The amount of air, which is calculated on the basis of these factors, is checked relative to the minimum and maximum permissible air flow rates. Air flow rates are checked to ensure the necessary temperature conditions in the mines, to allow for the removal of harmful gases and dust from the excavations, and to prevent dust formation.

Blind mining excavations can be ventilated in a number of ways. In the forced ventilation method, local ventilators draw clean air to the area near the working face through an air vent. In the suction method, impure air is drawn from the area near the working face. A combination of these two methods may also be used.

Ventilation is improved by reducing the aerodynamic resistance of mine excavations that is caused by enlarged cross sections. This is done by streamlining profiles and eliminating sharp narrowings and turns in the excavations.

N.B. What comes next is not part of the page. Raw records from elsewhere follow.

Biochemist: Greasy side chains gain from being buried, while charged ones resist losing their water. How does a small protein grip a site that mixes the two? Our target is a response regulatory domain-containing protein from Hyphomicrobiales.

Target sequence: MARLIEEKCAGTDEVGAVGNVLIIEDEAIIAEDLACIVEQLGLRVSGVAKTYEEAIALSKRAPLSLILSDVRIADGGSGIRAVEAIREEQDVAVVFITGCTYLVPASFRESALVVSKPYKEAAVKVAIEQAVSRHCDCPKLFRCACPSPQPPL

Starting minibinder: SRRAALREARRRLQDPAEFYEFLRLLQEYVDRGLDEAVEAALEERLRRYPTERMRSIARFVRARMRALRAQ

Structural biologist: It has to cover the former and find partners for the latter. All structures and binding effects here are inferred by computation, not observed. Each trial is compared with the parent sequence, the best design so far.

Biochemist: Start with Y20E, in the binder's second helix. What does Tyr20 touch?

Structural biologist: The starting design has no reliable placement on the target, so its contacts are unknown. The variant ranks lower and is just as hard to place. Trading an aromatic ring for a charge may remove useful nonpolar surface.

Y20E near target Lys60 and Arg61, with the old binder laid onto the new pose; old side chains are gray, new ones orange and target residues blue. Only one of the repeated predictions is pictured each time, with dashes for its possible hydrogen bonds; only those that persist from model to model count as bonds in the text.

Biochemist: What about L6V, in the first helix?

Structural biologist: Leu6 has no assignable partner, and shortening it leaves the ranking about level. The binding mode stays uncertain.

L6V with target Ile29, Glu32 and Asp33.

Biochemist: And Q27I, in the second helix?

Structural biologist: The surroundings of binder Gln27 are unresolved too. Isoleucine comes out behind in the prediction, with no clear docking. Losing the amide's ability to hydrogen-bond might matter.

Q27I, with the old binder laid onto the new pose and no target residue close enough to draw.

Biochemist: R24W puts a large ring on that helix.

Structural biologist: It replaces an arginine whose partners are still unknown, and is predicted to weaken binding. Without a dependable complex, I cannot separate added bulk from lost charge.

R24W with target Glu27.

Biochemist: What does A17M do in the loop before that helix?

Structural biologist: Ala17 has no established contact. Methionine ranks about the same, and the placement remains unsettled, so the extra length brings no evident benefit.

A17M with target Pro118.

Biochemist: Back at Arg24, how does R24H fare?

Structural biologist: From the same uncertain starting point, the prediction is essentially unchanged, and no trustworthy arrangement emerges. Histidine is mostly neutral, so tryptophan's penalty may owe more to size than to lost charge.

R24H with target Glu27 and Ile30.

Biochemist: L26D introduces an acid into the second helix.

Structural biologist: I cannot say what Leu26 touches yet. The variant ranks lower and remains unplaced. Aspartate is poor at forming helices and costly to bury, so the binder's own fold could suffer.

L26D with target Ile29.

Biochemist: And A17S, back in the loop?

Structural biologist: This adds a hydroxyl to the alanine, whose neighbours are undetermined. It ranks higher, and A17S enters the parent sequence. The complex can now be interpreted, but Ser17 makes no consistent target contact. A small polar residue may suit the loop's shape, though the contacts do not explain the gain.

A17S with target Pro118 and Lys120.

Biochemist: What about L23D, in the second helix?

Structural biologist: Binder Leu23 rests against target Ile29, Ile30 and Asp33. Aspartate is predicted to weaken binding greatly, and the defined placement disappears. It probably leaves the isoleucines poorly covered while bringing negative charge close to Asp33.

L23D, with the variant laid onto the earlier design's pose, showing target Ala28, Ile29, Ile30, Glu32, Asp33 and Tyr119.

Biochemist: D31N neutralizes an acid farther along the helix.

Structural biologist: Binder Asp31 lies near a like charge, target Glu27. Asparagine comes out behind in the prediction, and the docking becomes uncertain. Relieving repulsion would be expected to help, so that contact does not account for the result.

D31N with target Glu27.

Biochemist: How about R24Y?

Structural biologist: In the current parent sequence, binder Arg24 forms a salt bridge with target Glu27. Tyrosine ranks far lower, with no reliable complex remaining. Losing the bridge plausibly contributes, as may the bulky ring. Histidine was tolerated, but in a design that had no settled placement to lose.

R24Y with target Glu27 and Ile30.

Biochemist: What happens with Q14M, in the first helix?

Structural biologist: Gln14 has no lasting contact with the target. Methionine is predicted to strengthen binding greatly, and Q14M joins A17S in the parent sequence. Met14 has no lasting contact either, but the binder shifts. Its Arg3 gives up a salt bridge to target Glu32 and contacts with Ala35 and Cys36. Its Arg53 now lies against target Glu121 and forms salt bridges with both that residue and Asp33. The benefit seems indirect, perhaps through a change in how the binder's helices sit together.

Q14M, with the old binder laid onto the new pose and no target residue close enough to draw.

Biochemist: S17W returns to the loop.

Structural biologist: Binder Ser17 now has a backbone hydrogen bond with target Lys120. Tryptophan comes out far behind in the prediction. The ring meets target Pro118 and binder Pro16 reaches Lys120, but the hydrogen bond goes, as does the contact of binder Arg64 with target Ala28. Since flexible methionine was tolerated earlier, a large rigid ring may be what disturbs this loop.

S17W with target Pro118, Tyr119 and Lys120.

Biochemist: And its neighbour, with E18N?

Ventilation is also improved by introducing more efficient and reliable methods to ventilate shafts and panels, reducing the amount of dangerous gases released into excavations (methane drainage), and reducing the temperature in excavations through air conditioning and insulation of the rock surrounding the excavation.


Skochinskii, A. A., and V. B. Komarov. Rudnichnaia ventiliatsiia, 3rd ed. Moscow, 1959.
Burchakov, A. S., P. I. Mustel’, and K. Z. Ushakov. Rudnichnaia aerologiia. Moscow, 1971.
Mine Ventilation. Edited by A. Roberts. London, 1960.
Novitzky, A. Ventilación de minas. Buenos Aires, 1962.